ZAMORANA
Inasumible Navidad
“Monotonía de lluvia tras los cristales”, como decía el poeta. Un aire fiero barre las gotas que caen con fuerza batiendo la calle a un lado y a otro y arrancan las pocas hojas ya amarillentas que apenas se sostienen colgando de los árboles. Rumor de aires fríos, preludio de una Navidad triste que se empeñan en querer salvar sin tener en cuenta que estamos inmersos en una pandemia que nos ha asolado con una cifra escalofriante de muertos pero, a pesar de todo, este año no queremos dejar la tradición, aparcarla a un lado en vías de un motivo mucho más importante que es la salud. Se ha demostrado que solo el confinamiento, la distancia social y todas las recomendaciones que nos dictan los expertos son las únicas herramientas de que disponemos para combatir el virus o, al menos, plantarle cara. En cuanto existe una distracción, cuando no se respetan las normas, cuando se junta más gente de la necesaria para celebrar una fiesta absurda y reemplazable, hemos visto que aumentan los casos y que el contagio es exponencial; sin embargo la Navidad que muy poca gente celebra pensando en su significado primigenio que es la natividad o el advenimiento del Señor, sino que más bien se viven como unas fechas dadas al festejo, la diversión, el jolgorio y las comilonas… eso parece que no puede demorarse un tiempo.
Las reuniones familiares se pueden aplazar, las comidas se pueden posponer, los viajes también; todo va a estar en el mismo sitio cuando la situación haya mejorado.
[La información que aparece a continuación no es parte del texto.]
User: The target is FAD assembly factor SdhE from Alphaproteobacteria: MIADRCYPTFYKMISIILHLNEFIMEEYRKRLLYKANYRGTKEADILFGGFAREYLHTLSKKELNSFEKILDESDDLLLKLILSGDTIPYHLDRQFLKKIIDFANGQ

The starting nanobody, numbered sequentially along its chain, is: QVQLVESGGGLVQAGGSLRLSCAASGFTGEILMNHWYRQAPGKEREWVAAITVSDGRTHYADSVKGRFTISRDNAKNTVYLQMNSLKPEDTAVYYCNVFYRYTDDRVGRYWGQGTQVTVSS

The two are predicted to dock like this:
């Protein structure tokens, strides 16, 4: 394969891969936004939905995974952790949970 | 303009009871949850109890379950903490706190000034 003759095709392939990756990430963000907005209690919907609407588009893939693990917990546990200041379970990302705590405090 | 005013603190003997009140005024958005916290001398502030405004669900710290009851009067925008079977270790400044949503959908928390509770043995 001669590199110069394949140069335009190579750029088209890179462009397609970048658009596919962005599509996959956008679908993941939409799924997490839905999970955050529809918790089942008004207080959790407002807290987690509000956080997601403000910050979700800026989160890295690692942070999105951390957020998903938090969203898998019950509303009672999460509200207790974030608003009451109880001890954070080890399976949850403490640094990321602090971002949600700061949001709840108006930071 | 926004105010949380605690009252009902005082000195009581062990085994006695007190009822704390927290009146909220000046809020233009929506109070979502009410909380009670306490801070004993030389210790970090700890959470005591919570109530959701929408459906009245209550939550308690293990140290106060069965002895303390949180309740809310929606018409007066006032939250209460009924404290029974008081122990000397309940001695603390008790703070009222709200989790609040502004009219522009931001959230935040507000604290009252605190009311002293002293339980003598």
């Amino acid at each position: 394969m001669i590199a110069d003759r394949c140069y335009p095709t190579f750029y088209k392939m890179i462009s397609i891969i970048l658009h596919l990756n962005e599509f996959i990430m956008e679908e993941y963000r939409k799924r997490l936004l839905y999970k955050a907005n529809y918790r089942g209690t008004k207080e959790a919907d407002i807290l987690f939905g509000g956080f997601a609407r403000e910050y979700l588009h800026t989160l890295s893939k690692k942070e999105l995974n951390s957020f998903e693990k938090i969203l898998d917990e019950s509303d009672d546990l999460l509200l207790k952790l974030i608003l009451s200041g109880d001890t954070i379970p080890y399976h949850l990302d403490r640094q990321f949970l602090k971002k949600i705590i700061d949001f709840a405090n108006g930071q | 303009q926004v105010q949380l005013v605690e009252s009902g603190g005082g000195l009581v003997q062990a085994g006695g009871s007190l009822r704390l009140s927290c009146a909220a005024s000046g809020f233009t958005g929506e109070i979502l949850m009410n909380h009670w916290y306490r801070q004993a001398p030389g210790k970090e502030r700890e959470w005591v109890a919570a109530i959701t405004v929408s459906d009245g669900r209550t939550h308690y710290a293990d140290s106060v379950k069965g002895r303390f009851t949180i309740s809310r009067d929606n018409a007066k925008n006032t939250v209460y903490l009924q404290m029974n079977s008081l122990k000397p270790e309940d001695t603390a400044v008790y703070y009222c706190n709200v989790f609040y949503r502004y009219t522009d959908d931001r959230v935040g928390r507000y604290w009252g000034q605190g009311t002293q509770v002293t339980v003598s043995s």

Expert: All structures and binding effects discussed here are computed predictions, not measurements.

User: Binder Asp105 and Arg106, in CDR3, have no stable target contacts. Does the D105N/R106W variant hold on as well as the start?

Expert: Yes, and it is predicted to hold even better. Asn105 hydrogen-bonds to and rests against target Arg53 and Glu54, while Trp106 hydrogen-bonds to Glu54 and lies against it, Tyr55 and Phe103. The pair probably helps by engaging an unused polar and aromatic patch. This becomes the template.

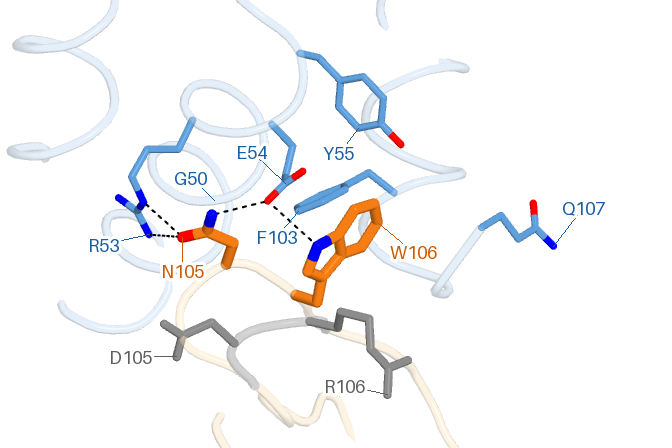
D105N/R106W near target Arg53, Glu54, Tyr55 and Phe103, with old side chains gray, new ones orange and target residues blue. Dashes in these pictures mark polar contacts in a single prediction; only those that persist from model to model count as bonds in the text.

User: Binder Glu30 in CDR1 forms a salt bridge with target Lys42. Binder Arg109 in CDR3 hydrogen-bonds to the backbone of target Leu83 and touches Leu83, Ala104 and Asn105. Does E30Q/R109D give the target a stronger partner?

Pretender que ahora, este fin de año, sea como los demás es poco menos que un despropósito y no entiendo como las grandes ciudades siguen gastándose un dineral en iluminación navideña y no destinan esos fondos a la gente -sobre todo de la hostelería- o las personas en paro con necesidades más acuciantes que el brillo de miles de luminarias, al menos este año.
A veces me parece que la sinrazón y el desatino domina la realidad, que poca gente es consciente de la gravedad de esta pandemia, que hay que guardar unas medidas de prevención porque es lo único que tenemos a nuestro alcance y que esto pasará como todo, pero la idea es que no se siga sembrando la sociedad de cadáveres y enfermos; y me desquicia que seamos tan poco maduros, que todo siga igual que el año pasado por estas fechas: los mismos anuncios publicitarios conminándonos a gastar, idénticas frivolidades, los centros comerciales abarrotados, las calles rebosantes de gente, todos esperando reuniones masivas y las grandes comilonas y fiestas a las que, por supuesto, no se puede renunciar. Luego llegará enero y con él los anuncios de juguetes porque hay que celebrar la navidad, y yo me pregunto:
¿Qué comprarán quienes lo han perdido todo este año, los que se han quedado sin trabajo, sin casa, sin ahorros, los que tienen que acudir periódicamente a las infames colas del hambre?
¿Acaso ellos no tienen hijos que querrán también uno de esos juguetes que anuncian constantemente por todas partes?
¿Cómo se hace comprender a un niño que eso es para otros, porque sus padres no se lo pueden permitir?
¿Piensa el gobierno en todas estas personas cuando hablan de “salvar la Navidad”?
¿Es ético seguir pensando en árboles cada vez más grandes y con más bombillas, en escaparates que rebosan productos incitando a comprar, o en calles bellamente iluminadas con la situación económica por la que está atravesando este país?
Somos muy conscientes de que esta imprudencia que está a punto de cometerse va a traer el regalo de reyes más especial con el que ya casi todo el mundo cuenta: la tercera ola de contagios inaugurará el 2021 a golpe de pandereta y descorche de champán; después llegará la asunción de unas responsabilidades que nadie asumirá, y a esperar la vacuna porque como he oído decir a algunos: “No pasa nada por celebrar las navidades, luego nos ponemos la vacuna y no hay problema”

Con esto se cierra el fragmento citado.